At brace set-up, the immediate angular correction was about 50% compared to the pre-brace angle; the reduction of the vital capacity was weak. After brace removal, radiographic data showed significant improvement in thoraco-lumbar scoliosis and in the lumbar curve of patients with combined scoliosis, although the thoracic curvature of the combined scoliosis was unchanged. No significant efficiency on the hump was observed.
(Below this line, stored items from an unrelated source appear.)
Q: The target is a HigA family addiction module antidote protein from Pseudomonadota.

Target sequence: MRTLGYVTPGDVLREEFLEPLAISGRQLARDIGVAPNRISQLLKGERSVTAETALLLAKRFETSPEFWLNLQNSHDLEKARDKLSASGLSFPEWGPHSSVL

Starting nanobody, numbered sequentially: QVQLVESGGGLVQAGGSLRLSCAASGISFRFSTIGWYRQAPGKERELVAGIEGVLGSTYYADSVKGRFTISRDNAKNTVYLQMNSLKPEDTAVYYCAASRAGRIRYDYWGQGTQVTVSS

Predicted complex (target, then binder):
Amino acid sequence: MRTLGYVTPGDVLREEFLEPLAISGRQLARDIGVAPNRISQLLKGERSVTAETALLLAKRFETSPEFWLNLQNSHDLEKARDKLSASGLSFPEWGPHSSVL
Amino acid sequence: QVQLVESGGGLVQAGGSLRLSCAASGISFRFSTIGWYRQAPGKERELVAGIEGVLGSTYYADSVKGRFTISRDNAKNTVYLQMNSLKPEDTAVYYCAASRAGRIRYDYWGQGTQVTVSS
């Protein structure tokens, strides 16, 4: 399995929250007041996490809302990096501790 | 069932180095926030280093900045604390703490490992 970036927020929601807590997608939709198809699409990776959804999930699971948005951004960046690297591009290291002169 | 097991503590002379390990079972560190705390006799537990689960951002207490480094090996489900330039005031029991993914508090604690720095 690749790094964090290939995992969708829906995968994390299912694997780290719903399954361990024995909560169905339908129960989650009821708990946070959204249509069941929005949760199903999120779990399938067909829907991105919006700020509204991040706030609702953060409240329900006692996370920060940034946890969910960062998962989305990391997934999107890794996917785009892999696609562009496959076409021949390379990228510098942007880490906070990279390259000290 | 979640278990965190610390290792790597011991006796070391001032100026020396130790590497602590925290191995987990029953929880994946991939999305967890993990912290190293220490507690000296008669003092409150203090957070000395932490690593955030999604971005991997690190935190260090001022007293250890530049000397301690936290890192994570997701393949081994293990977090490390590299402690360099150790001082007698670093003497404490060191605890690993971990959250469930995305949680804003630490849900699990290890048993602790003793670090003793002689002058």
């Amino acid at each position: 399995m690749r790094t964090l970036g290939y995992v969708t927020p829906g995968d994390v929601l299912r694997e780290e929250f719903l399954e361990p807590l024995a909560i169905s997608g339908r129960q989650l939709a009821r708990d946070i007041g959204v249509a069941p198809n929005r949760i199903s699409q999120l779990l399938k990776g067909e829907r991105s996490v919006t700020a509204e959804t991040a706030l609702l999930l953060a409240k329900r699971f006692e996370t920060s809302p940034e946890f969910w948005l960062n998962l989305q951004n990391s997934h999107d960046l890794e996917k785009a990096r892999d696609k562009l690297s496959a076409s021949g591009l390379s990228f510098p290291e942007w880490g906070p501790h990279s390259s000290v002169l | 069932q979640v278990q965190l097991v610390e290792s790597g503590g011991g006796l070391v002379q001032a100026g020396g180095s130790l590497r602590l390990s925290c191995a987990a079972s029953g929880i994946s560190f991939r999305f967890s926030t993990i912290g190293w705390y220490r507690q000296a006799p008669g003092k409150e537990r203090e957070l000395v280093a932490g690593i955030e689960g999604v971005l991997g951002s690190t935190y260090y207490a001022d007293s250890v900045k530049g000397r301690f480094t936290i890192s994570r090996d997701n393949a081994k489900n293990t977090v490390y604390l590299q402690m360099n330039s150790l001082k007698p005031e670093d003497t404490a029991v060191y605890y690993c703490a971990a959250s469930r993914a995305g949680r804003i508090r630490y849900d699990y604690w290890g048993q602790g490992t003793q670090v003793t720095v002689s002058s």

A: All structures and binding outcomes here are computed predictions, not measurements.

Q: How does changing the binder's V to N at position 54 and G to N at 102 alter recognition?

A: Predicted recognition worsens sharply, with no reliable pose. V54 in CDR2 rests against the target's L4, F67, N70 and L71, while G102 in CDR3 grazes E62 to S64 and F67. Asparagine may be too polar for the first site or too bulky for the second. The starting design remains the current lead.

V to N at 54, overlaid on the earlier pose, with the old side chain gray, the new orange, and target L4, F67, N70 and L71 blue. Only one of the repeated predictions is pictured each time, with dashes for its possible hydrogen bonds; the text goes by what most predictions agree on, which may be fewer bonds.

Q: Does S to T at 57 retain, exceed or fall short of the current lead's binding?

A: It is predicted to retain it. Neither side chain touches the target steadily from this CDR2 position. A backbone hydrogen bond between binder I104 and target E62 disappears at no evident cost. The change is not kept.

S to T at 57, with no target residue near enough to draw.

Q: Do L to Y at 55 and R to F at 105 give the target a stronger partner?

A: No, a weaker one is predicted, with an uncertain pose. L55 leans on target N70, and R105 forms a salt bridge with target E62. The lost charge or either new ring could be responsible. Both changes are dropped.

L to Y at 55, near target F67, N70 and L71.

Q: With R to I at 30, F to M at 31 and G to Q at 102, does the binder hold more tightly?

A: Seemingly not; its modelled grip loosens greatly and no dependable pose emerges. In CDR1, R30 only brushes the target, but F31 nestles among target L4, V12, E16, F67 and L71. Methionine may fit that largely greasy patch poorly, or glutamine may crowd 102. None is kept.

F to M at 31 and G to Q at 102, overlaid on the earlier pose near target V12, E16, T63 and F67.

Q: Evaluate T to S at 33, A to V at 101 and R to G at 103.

The CMCR brace can stop the progression of moderate combined or thoraco-lumbar scoliosis in growing children and adolescents, with little consequence to vital capacity, but seems to have no efficacy on the hump. This type of orthosis provides a better outcome in terms of thoracic mobility and vital capacity. The CMCR brace is indicated for children and growing teenagers with flexible, progressive scoliosis. This "mobile" brace definitely has its place in the current therapeutic arsenal.
本回顾性研究旨在调查使用碳纤维支具(CMCR)治疗是否能阻止患有复合型或胸腰段脊柱侧弯的儿童及青少年特发性脊柱侧弯的进展。
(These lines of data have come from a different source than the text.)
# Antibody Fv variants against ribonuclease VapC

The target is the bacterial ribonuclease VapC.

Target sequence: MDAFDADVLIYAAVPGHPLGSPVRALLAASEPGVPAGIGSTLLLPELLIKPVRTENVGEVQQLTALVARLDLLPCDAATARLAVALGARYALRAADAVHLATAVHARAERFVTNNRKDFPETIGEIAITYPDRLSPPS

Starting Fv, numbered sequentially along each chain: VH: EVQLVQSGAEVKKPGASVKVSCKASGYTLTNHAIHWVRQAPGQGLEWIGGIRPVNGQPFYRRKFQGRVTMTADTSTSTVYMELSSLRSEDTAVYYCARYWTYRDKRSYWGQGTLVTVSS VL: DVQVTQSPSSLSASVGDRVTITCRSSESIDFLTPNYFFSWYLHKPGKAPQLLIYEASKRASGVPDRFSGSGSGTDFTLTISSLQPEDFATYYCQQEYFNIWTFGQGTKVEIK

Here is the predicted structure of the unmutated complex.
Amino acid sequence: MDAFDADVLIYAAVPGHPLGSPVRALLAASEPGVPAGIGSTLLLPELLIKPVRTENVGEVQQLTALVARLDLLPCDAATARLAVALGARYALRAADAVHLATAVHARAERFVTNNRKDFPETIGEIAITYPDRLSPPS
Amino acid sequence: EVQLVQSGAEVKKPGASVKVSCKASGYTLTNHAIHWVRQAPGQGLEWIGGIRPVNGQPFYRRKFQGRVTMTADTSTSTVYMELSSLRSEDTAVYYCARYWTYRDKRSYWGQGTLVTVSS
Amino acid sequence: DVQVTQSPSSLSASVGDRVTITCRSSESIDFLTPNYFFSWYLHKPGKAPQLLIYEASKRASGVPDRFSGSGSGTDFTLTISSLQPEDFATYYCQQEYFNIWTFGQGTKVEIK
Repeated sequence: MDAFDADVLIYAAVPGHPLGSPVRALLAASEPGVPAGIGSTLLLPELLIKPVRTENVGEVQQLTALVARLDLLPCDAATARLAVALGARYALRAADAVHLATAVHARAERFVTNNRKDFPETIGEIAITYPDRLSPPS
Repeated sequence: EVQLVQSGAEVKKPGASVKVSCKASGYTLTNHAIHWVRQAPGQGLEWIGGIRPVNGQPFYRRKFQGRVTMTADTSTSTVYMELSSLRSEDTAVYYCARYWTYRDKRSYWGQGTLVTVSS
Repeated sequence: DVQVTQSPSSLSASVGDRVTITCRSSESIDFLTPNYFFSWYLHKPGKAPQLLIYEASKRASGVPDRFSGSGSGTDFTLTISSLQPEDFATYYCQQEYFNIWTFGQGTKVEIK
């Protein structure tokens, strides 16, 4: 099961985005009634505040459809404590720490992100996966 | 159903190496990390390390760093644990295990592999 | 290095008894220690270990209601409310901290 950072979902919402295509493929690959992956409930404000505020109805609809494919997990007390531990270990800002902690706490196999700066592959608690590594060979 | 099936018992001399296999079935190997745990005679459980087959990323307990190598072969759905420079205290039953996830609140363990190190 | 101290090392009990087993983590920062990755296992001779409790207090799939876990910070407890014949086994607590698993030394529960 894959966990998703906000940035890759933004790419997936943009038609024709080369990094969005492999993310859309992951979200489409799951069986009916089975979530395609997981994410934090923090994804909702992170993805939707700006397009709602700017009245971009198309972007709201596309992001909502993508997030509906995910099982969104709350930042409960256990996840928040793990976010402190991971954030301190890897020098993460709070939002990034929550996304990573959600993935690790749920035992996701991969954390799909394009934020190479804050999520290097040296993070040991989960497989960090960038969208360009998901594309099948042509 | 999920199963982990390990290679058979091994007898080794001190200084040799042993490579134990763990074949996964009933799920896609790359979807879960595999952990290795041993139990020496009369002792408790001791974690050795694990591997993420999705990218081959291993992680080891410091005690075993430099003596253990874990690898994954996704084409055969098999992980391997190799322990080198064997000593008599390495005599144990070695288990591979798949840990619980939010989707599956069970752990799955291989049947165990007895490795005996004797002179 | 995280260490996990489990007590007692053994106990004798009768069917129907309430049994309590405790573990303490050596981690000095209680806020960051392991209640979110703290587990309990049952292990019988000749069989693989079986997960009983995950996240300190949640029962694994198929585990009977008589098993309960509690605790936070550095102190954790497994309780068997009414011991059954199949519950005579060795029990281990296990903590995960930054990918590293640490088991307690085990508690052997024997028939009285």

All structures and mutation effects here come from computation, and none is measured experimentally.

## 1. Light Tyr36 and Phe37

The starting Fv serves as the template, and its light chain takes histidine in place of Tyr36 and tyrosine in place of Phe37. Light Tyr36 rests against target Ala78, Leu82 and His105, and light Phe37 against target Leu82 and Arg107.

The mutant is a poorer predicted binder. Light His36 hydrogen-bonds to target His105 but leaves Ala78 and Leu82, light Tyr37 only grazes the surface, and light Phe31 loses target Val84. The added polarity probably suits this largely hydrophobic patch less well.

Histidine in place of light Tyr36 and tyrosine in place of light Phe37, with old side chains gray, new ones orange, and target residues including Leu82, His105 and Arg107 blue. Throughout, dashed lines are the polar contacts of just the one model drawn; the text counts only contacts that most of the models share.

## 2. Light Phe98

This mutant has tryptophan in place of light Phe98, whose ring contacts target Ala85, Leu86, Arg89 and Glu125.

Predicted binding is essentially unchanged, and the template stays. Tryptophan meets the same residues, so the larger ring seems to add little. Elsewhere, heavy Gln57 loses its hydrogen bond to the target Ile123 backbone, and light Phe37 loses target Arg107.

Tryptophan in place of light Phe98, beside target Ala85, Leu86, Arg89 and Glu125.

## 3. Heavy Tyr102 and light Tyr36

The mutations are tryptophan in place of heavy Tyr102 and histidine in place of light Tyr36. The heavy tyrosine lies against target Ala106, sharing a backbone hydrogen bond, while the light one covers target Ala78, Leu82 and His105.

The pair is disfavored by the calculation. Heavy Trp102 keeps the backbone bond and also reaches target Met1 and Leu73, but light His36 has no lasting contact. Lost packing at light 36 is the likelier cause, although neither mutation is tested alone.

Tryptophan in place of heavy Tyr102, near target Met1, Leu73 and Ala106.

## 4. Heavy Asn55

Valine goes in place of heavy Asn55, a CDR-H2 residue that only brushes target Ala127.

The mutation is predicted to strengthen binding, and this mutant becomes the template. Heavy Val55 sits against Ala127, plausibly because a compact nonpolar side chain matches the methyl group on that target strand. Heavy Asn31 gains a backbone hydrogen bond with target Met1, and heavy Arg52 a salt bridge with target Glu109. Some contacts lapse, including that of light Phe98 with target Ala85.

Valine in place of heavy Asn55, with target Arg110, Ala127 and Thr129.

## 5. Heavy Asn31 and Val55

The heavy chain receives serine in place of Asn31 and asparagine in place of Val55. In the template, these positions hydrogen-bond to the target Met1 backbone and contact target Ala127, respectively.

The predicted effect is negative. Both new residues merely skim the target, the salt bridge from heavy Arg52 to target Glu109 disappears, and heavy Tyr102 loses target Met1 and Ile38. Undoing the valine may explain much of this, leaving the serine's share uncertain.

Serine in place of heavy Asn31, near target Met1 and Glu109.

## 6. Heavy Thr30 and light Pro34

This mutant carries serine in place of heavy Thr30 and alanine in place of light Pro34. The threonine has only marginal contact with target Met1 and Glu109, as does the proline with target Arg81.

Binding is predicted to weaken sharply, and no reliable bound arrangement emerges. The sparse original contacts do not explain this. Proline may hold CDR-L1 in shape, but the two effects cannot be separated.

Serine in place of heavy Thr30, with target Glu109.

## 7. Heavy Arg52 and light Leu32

我们比较了115例患有复合型或胸腰段脊柱侧弯的儿童及青少年在佩戴支具起始和去除时的临床特征(驼背和肺活量)及放射学数据(Cobb角、骶骨斜率、腰椎前凸和胸椎后凸)。在两个亚组中评估了支具的影响:在Risser分期0、1或2期开始治疗的患者以及在Risser分期3或4期开始治疗的患者。对95例患者,使用问卷评估了支具的身体和心理耐受性以及使用矫形器治疗期间的技术困难。
在佩戴支具时,与支具佩戴前角度相比,即时角度矫正约为50%;肺活量的降低较弱。去除支具后,放射学数据显示胸腰段脊柱侧弯以及复合型脊柱侧弯患者的腰椎曲线有显著改善,尽管复合型脊柱侧弯的胸椎曲度未改变。未观察到对驼背有显著疗效。
CMCR支具可阻止生长中的儿童及青少年中度复合型或胸腰段脊柱侧弯的进展,对肺活量影响较小,但似乎对驼背无效。这种类型的矫形器在胸廓活动度和肺活量方面提供了更好的结果。CMCR支具适用于患有柔韧性、进行性脊柱侧弯的儿童及青少年。这种“可移动”支具在当前的治疗手段中确实有其用武之地。